─── RECORDS PROVIDED ───

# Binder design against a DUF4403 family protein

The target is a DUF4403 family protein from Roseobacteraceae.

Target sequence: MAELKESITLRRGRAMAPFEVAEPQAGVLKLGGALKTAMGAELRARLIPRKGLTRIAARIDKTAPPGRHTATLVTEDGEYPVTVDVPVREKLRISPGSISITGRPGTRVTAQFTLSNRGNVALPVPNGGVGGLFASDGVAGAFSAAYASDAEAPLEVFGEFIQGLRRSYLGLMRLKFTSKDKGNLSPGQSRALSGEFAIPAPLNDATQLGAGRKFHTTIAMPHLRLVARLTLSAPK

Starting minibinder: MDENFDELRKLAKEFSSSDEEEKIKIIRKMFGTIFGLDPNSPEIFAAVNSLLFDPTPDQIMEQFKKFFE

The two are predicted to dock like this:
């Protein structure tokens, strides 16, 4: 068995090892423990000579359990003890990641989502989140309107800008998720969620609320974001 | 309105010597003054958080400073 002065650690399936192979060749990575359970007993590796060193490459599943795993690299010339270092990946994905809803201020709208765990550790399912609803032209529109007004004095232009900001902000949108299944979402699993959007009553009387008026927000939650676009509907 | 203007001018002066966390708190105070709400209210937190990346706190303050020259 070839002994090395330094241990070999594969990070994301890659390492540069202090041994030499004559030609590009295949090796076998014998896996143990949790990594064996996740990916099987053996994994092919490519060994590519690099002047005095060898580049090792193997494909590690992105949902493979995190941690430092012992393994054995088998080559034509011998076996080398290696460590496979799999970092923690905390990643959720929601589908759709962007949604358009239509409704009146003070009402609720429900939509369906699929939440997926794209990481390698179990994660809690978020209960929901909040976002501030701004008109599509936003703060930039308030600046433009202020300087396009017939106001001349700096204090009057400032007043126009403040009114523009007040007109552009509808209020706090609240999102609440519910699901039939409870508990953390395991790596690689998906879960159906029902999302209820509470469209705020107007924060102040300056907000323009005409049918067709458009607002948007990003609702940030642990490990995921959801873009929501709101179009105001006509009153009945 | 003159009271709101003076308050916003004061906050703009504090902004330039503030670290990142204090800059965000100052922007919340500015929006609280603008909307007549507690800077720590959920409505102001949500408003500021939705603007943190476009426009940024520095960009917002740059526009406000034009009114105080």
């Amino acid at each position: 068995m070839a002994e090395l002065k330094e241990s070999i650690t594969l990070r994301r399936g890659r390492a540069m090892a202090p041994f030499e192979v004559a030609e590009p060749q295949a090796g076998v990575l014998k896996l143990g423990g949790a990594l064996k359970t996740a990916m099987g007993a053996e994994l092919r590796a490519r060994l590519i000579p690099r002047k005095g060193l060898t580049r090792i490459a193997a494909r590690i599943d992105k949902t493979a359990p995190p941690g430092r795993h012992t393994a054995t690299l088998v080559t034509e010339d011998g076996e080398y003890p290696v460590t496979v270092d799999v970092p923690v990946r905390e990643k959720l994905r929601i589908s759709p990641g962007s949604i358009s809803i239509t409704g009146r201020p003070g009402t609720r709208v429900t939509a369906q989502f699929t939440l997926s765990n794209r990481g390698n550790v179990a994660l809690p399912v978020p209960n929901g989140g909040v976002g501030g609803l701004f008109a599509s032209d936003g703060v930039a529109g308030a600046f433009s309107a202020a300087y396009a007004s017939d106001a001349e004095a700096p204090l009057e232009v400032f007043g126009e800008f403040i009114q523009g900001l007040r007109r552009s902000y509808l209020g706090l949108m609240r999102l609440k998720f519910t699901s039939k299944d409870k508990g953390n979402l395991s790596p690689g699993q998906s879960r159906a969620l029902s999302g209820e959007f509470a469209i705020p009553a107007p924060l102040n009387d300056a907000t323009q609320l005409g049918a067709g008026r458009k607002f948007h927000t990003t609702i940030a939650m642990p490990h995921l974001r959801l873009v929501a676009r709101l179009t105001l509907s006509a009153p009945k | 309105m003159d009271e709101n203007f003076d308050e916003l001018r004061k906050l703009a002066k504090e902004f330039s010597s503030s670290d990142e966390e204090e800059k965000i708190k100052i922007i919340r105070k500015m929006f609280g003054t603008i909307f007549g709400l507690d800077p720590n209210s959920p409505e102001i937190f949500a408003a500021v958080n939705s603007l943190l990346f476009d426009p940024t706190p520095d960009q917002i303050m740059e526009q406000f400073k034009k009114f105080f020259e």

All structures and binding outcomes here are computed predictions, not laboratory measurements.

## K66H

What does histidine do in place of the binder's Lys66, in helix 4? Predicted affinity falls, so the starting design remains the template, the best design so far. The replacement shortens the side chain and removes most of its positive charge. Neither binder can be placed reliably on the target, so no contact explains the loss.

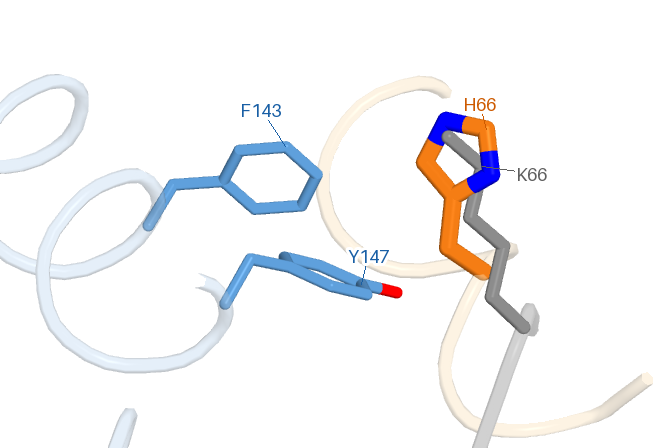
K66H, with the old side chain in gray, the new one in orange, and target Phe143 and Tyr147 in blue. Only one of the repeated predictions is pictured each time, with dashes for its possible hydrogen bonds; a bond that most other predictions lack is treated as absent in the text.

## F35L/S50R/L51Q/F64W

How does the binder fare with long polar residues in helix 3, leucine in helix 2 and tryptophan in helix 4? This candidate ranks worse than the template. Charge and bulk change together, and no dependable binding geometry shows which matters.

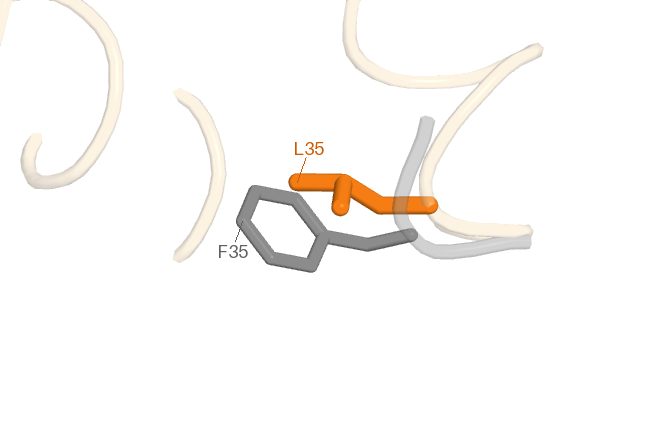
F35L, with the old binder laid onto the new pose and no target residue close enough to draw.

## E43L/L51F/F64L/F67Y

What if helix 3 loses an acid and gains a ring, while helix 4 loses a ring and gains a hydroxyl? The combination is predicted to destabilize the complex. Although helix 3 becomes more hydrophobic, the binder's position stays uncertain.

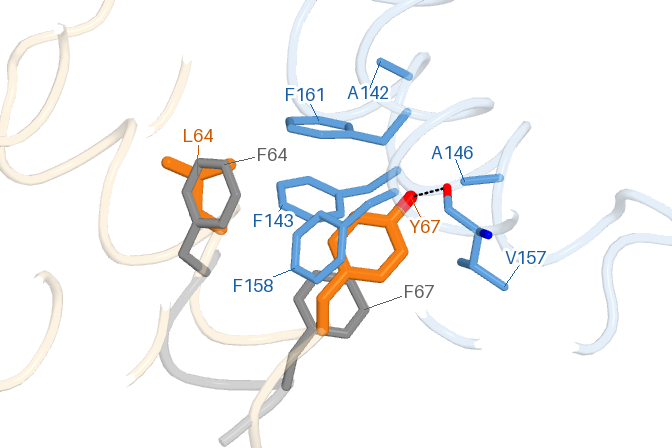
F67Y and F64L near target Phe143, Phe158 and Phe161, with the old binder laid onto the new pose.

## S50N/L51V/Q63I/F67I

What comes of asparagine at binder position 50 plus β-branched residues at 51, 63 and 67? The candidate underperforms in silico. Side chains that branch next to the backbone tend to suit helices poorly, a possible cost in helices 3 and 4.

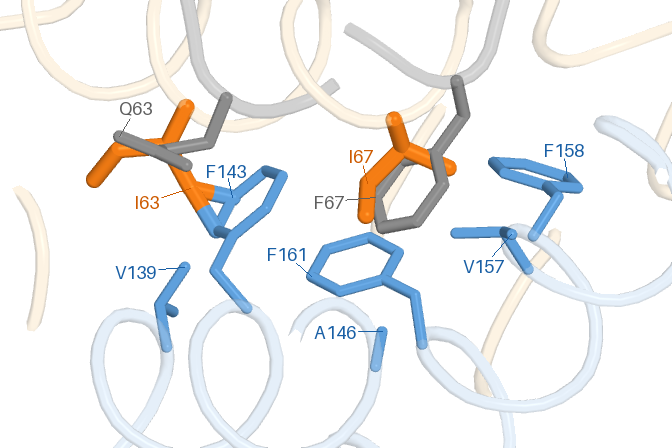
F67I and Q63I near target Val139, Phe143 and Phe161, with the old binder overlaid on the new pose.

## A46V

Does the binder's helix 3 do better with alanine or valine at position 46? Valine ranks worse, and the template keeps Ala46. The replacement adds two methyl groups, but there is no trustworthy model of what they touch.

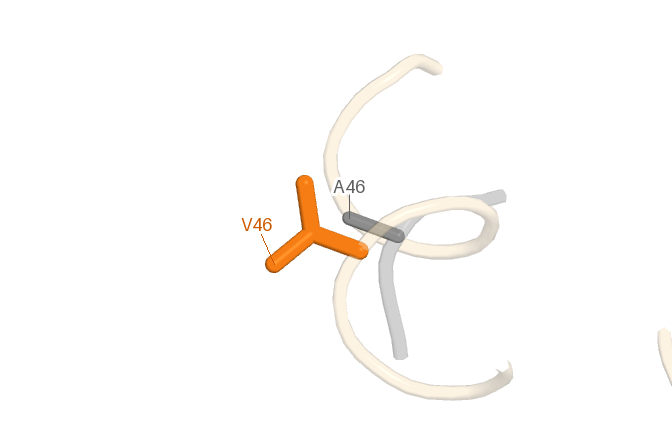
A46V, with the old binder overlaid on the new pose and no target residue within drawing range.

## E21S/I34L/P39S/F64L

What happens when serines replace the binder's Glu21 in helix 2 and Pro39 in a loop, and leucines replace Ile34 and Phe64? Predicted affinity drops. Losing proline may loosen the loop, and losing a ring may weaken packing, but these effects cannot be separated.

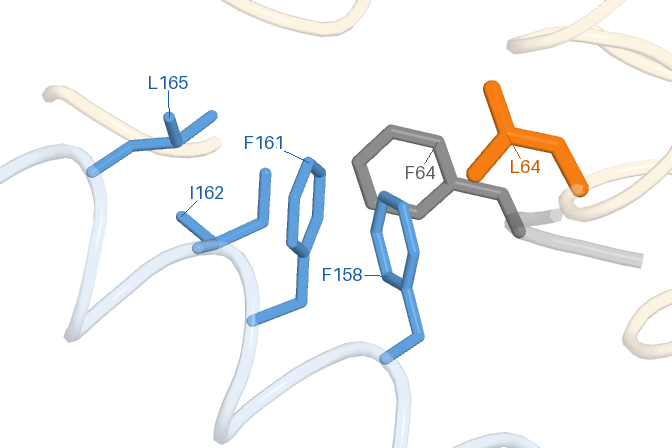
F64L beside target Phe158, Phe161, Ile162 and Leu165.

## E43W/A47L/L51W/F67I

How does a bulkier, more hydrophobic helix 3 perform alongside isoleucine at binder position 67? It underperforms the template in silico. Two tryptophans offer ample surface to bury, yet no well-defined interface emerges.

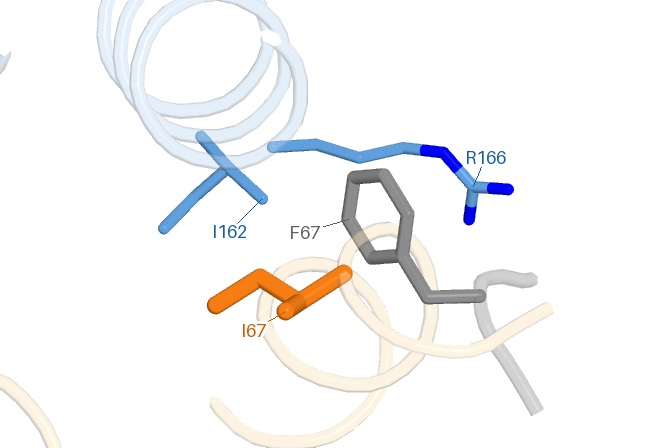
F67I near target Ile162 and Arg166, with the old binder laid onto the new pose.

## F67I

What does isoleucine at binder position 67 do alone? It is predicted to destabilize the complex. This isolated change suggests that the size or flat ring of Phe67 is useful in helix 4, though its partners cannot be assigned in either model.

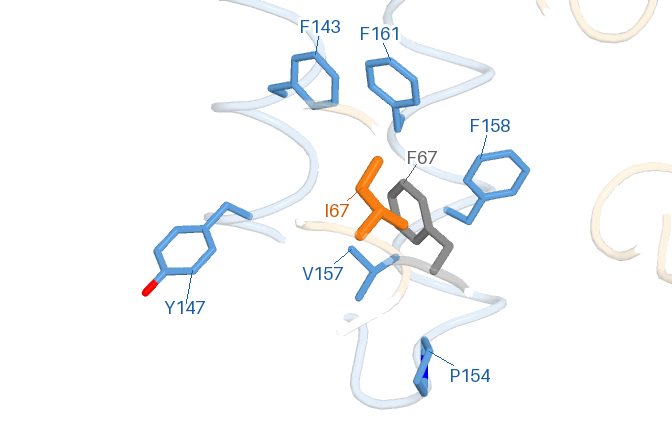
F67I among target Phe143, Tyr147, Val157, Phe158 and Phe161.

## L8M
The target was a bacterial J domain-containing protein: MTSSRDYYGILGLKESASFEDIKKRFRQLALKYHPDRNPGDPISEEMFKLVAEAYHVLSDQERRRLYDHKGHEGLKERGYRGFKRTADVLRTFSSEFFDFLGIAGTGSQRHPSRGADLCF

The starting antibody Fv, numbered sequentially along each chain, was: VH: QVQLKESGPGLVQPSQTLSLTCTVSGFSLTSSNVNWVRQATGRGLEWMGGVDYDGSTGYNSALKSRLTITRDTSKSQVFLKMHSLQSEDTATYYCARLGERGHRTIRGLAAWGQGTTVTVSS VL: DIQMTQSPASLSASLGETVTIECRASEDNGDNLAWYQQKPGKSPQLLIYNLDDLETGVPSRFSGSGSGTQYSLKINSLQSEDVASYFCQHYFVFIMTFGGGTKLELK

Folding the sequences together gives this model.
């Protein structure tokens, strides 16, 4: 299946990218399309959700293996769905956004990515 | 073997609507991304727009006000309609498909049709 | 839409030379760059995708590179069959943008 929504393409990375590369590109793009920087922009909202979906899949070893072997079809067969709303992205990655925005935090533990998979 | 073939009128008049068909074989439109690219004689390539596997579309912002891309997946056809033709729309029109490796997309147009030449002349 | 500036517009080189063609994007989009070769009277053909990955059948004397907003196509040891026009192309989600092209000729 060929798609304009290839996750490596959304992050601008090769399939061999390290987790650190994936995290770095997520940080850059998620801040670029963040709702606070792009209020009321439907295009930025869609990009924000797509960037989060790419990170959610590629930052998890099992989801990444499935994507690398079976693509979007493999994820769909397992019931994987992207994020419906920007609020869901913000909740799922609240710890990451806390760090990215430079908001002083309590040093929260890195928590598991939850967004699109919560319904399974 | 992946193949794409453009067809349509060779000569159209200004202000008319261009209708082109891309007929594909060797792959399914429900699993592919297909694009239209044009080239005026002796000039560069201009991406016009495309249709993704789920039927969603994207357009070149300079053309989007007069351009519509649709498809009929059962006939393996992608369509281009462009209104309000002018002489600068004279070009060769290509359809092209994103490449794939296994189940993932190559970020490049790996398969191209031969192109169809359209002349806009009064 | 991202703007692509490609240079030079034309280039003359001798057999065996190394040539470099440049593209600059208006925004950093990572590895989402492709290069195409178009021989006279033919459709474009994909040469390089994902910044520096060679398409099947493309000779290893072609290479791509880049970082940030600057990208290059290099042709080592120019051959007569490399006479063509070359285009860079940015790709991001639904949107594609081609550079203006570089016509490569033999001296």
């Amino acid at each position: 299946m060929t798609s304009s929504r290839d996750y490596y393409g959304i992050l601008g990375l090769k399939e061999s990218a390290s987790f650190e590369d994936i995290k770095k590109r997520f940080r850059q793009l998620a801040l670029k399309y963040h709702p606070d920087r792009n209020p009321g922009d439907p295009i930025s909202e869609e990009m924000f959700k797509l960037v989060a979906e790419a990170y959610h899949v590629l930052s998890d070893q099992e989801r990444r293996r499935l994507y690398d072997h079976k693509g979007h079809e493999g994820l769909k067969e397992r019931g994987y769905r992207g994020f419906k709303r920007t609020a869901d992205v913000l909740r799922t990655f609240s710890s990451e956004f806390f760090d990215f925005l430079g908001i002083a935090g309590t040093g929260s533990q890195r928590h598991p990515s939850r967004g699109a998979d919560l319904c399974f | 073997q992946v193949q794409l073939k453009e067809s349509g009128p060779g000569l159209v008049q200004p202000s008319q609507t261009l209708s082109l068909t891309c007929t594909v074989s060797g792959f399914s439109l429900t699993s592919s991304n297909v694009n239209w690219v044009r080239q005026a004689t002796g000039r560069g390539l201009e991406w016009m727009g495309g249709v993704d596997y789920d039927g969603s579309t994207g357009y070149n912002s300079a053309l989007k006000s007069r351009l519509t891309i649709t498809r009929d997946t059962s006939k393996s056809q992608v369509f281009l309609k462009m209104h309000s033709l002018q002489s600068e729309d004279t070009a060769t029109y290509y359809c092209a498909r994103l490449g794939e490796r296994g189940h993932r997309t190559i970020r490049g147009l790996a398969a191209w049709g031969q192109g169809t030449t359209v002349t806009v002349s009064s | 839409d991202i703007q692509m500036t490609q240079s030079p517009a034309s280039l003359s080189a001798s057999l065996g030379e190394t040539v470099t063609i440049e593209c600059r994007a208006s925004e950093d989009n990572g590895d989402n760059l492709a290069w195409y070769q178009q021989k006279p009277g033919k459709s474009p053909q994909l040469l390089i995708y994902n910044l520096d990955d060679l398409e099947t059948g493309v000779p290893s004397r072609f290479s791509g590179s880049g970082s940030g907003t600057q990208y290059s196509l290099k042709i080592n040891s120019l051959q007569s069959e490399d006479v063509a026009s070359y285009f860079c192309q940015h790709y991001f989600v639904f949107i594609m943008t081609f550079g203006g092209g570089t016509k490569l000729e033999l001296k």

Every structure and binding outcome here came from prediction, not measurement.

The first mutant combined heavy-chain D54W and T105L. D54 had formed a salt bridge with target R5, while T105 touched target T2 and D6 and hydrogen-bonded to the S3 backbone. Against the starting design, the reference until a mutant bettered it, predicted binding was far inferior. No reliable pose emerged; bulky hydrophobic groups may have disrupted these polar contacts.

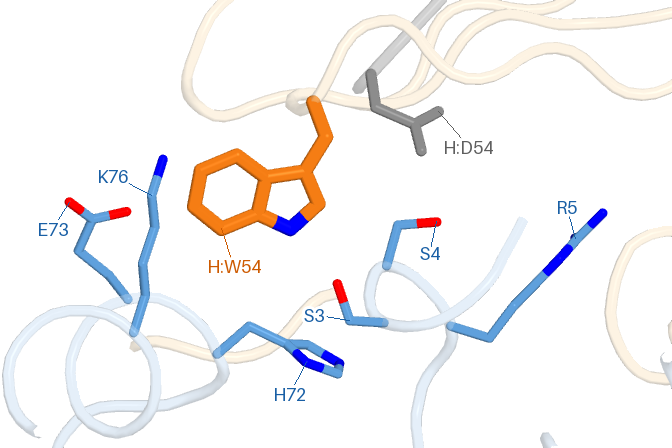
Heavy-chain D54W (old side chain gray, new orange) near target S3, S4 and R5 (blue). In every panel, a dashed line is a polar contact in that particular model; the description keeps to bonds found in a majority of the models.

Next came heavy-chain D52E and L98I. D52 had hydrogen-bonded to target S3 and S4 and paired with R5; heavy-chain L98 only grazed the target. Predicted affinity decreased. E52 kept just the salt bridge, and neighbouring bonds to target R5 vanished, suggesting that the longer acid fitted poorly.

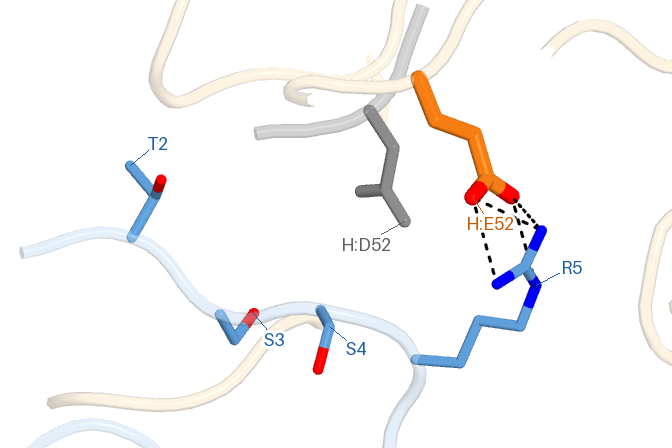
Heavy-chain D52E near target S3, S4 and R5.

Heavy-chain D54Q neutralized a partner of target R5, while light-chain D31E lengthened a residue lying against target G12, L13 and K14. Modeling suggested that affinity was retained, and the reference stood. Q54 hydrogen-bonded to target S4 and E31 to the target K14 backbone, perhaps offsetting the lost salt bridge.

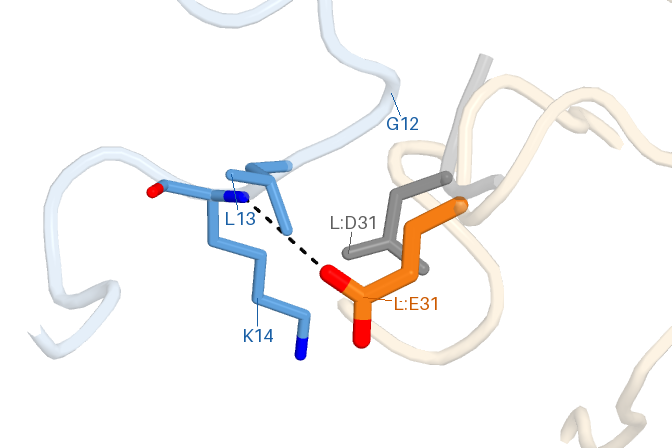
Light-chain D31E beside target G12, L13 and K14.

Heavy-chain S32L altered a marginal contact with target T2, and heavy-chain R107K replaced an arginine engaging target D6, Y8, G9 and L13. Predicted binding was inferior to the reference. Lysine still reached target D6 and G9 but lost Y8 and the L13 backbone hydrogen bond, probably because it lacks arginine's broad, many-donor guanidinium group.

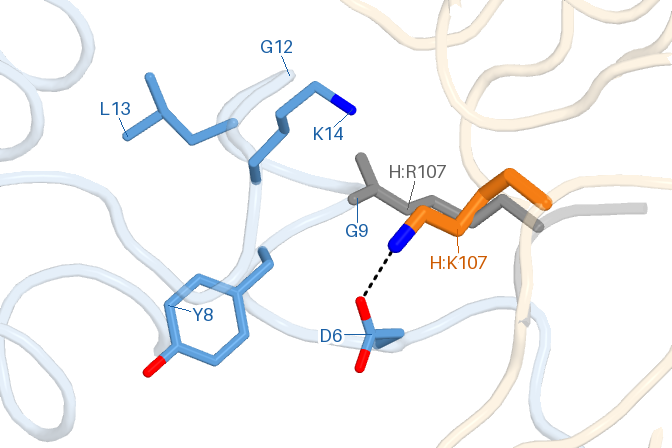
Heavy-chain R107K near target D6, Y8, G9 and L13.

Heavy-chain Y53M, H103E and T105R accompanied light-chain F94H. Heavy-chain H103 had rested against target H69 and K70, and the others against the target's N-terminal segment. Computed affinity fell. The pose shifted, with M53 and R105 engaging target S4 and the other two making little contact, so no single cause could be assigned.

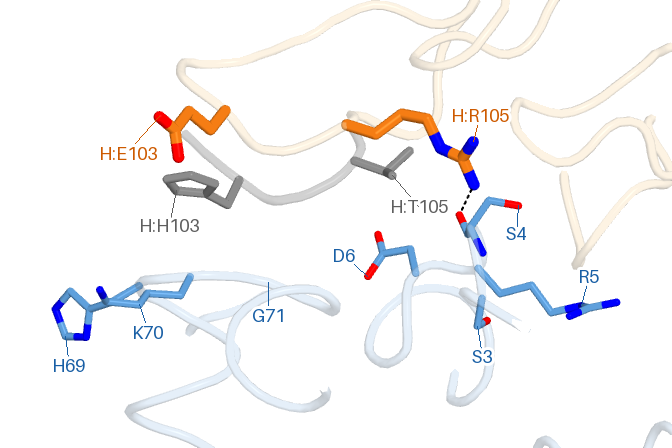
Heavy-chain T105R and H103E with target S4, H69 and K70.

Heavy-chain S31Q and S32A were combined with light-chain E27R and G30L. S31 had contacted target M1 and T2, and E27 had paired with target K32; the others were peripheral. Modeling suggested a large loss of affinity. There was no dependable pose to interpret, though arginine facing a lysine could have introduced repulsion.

───

**TASK DESCRIPTION:** Track down every line of the material containing the string "family", and copy it.

**THE ANSWER:**
# Binder design against a DUF4403 family protein
The target is a DUF4403 family protein from Roseobacteraceae.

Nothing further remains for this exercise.